Macaroni and cheese . Raisin bread or date bread. Orange and water-cress salad. Baked apples. Sugar cookies. Cocoa.

MENU NO. 2.

Cheese fondue . Toast, zwieback, or thin and crisp baking-powder biscuit. Celery. Potatoes, baked, boiled, or fried in deep fat. Peas, or some other fresh vegetables. Coffee. Fruit salad with crisp cookies or meringues.

MENU NO. 3.

Clear soup. Baked eggs with cheese or Boston roast . Baked potatoes. Lettuce salad. A sweet jelly, crab apple or quince for example, or a preserve. Rye bread. Orange or banana shortcake. Tea.

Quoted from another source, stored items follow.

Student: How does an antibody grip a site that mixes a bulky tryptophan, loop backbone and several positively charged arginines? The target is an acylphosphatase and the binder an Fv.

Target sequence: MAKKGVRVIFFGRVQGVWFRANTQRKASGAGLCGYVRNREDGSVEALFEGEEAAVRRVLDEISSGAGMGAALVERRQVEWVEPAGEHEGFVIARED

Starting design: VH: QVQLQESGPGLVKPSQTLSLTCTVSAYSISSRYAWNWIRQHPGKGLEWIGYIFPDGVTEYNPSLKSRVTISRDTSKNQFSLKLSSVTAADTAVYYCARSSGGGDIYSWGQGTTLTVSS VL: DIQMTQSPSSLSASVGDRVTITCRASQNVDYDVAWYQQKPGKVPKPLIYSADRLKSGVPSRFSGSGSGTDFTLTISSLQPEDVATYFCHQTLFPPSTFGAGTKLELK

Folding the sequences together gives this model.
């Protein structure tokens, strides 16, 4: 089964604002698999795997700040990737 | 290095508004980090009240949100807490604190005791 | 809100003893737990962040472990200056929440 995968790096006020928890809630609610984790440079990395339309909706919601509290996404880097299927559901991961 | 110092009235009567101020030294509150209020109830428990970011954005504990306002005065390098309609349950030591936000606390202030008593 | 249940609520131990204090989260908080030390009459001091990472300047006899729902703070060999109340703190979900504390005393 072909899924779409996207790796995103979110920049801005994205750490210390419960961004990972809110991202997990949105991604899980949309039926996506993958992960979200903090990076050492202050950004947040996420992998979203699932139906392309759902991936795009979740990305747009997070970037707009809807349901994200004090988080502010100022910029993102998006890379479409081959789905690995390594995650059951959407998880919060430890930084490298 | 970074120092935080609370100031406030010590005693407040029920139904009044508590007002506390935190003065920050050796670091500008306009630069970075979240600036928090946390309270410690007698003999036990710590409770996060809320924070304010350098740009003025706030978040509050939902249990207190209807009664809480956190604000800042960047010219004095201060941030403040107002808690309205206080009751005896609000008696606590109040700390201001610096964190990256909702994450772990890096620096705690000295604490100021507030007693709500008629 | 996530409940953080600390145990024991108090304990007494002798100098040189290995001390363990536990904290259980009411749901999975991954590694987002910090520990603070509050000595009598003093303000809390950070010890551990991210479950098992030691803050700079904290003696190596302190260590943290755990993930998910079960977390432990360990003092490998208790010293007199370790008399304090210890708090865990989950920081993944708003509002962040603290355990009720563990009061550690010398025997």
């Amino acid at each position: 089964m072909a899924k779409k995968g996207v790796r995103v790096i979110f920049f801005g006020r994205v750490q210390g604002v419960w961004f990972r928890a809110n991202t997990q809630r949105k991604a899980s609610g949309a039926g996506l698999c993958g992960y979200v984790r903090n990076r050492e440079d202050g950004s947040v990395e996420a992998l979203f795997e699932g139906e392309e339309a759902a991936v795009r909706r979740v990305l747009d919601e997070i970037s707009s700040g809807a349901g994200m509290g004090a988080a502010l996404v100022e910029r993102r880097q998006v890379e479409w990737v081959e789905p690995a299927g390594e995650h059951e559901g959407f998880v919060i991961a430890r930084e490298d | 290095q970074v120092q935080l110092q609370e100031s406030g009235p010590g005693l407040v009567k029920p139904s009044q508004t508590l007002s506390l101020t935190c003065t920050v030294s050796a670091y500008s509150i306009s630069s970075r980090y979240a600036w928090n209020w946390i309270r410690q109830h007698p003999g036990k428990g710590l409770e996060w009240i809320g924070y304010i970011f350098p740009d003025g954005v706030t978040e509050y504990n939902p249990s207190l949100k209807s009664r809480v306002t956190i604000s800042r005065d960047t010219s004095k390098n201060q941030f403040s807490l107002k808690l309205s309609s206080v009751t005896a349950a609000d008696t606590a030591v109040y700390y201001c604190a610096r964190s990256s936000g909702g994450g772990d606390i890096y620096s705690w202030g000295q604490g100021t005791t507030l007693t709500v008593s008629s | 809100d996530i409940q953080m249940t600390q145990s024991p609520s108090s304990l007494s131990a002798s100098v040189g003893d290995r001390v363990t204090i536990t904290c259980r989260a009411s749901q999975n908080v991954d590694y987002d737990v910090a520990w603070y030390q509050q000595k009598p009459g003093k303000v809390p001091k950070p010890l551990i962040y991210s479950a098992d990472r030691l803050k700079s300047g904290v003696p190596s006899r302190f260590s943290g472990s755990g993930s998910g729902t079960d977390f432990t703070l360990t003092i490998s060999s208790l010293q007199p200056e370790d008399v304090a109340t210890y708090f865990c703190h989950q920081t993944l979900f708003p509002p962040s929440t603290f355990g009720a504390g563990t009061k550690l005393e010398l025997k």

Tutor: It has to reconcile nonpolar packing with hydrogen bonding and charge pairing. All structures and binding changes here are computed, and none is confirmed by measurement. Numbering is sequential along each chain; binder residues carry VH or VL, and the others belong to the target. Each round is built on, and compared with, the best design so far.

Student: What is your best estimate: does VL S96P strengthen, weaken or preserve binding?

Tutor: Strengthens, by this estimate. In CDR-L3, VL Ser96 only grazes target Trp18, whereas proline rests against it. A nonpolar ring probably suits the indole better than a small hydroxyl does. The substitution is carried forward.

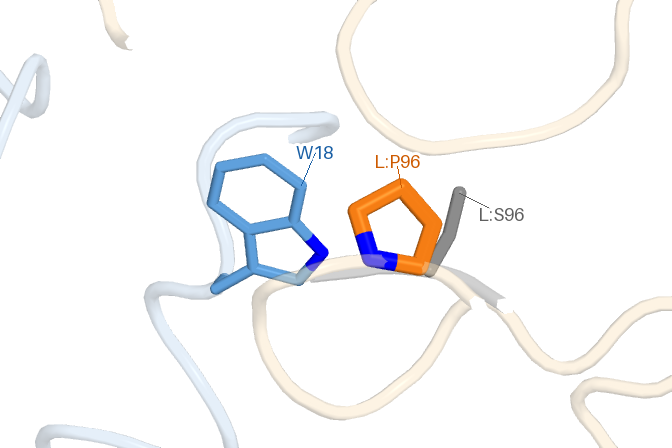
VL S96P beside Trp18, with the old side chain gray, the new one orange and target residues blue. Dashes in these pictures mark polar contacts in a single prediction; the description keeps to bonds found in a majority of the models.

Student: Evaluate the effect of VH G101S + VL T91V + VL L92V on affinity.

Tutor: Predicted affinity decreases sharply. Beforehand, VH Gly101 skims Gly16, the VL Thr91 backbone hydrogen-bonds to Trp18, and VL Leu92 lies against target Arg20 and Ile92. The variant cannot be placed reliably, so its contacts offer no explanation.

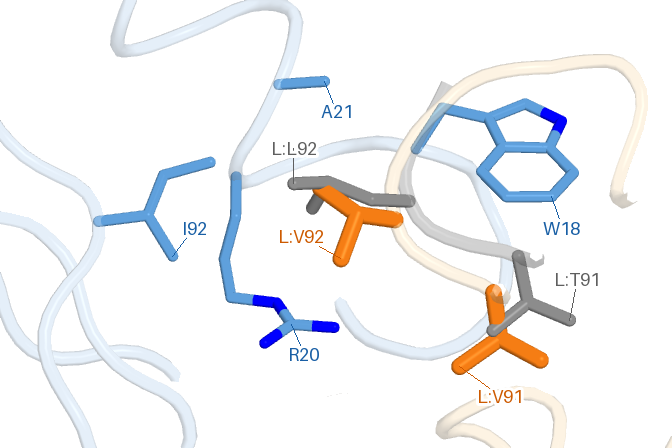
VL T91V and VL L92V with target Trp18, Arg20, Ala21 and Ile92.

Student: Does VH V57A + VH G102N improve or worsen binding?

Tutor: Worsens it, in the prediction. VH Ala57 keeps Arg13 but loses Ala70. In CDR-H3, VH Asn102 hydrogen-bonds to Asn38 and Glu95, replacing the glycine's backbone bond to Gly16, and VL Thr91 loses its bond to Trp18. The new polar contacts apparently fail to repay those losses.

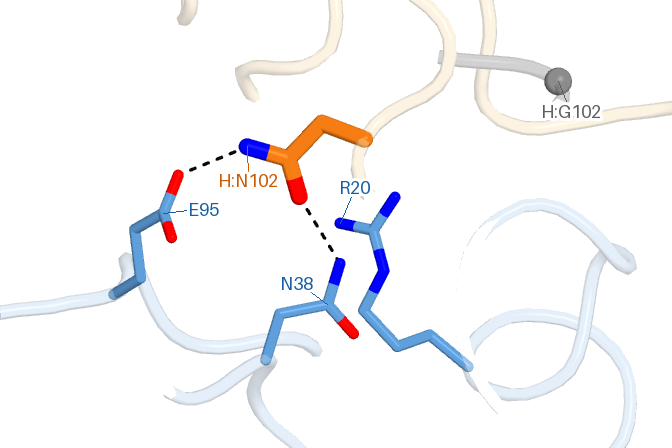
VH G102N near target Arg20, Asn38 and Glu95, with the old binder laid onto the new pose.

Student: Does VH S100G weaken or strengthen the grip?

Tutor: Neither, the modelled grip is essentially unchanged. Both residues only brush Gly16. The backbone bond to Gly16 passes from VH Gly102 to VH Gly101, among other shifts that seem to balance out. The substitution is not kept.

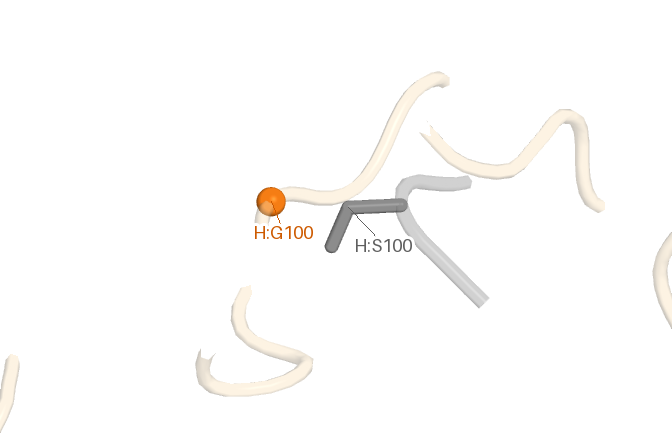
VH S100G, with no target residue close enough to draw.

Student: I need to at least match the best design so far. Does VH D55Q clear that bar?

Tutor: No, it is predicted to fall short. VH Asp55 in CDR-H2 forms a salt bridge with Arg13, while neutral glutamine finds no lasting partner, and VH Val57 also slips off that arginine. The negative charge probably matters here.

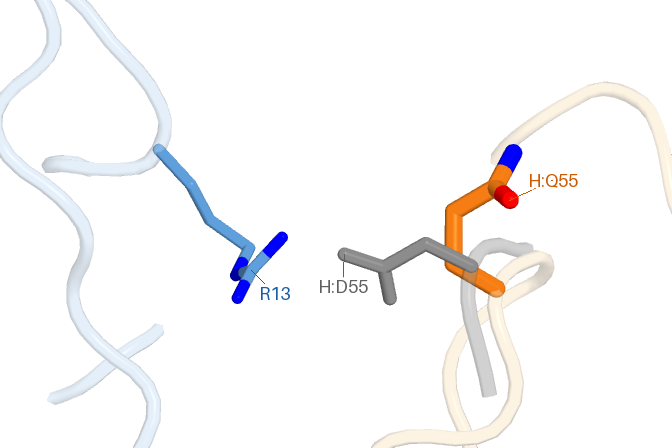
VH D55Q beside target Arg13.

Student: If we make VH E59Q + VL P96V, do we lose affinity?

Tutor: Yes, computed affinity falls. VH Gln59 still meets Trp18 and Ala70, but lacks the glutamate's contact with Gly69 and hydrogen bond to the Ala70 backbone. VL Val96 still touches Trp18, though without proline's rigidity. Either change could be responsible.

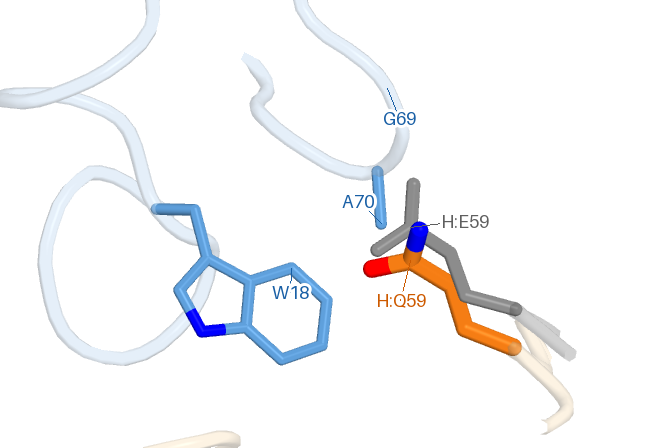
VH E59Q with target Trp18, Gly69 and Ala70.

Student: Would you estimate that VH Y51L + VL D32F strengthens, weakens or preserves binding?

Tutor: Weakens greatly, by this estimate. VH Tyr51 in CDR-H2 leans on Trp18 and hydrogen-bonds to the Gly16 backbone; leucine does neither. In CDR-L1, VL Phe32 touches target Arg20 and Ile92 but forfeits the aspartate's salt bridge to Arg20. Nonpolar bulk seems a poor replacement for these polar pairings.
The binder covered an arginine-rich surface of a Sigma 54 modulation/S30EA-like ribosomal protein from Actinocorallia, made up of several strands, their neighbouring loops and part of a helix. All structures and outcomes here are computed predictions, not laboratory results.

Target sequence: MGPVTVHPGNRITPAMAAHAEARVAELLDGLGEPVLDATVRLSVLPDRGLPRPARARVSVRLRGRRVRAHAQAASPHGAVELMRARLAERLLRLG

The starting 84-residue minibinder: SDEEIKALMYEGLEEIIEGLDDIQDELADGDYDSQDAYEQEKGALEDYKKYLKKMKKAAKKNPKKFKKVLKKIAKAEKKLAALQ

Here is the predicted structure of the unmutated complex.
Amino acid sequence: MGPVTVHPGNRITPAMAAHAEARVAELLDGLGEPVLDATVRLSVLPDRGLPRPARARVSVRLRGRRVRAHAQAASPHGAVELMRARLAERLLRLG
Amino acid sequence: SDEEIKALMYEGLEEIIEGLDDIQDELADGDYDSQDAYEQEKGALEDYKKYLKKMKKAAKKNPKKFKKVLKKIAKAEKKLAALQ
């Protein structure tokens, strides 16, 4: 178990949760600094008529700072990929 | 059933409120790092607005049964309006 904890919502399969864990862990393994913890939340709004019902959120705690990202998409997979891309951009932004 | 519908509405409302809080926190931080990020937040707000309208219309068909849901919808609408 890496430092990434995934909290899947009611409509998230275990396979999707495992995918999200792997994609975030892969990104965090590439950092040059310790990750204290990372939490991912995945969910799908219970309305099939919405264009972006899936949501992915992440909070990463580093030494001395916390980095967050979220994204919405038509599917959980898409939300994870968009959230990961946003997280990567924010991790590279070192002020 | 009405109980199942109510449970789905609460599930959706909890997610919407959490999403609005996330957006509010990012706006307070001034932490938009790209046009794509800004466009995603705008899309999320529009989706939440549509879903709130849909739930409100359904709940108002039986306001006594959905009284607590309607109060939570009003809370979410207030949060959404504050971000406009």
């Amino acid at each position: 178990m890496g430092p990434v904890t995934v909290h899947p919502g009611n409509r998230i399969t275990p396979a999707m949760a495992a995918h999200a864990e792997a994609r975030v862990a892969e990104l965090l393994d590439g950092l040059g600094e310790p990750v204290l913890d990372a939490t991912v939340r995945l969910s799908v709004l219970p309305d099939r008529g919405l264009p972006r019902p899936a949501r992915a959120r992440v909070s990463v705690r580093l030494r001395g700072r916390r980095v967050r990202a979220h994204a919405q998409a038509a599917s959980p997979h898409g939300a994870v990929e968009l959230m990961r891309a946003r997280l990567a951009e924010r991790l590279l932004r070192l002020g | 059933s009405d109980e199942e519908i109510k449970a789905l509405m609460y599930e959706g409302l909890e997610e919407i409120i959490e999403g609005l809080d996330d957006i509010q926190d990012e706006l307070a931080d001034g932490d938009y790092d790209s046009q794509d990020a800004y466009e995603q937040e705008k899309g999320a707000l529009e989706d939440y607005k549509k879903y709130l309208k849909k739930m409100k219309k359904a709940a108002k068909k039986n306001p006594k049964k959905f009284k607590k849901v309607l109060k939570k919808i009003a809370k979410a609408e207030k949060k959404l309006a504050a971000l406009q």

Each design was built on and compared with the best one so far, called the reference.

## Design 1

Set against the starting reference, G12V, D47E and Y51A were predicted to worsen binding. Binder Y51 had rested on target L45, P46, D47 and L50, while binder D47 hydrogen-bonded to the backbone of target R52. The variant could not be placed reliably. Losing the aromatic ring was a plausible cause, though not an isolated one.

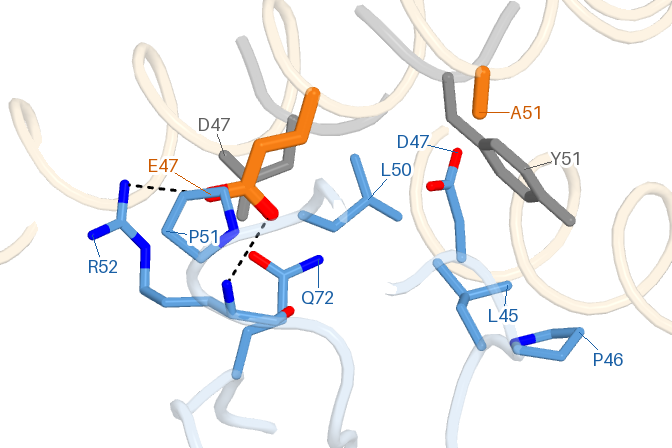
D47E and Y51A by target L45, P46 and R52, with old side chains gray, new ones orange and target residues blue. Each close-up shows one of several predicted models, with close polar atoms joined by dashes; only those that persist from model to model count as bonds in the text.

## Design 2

These bills of fare should be taken as suggestive merely and not as a solution of the problem. In fact, the whole art of making bills of fare needs developing. There is abundant evidence that overeating, where it exists, is frequently due to the fact that meals are not skillfully planned. People often continue eating after they have taken enough in total bulk because they have not had all they want of some particular kind of food. The meal has contained too large a percentage of proteid or too much starch; has been too moist or too dry; too highly flavored or not sufficiently flavored. Bill-of-fare making calls not only for knowledge of food values but also for skill in combining flavors and textures.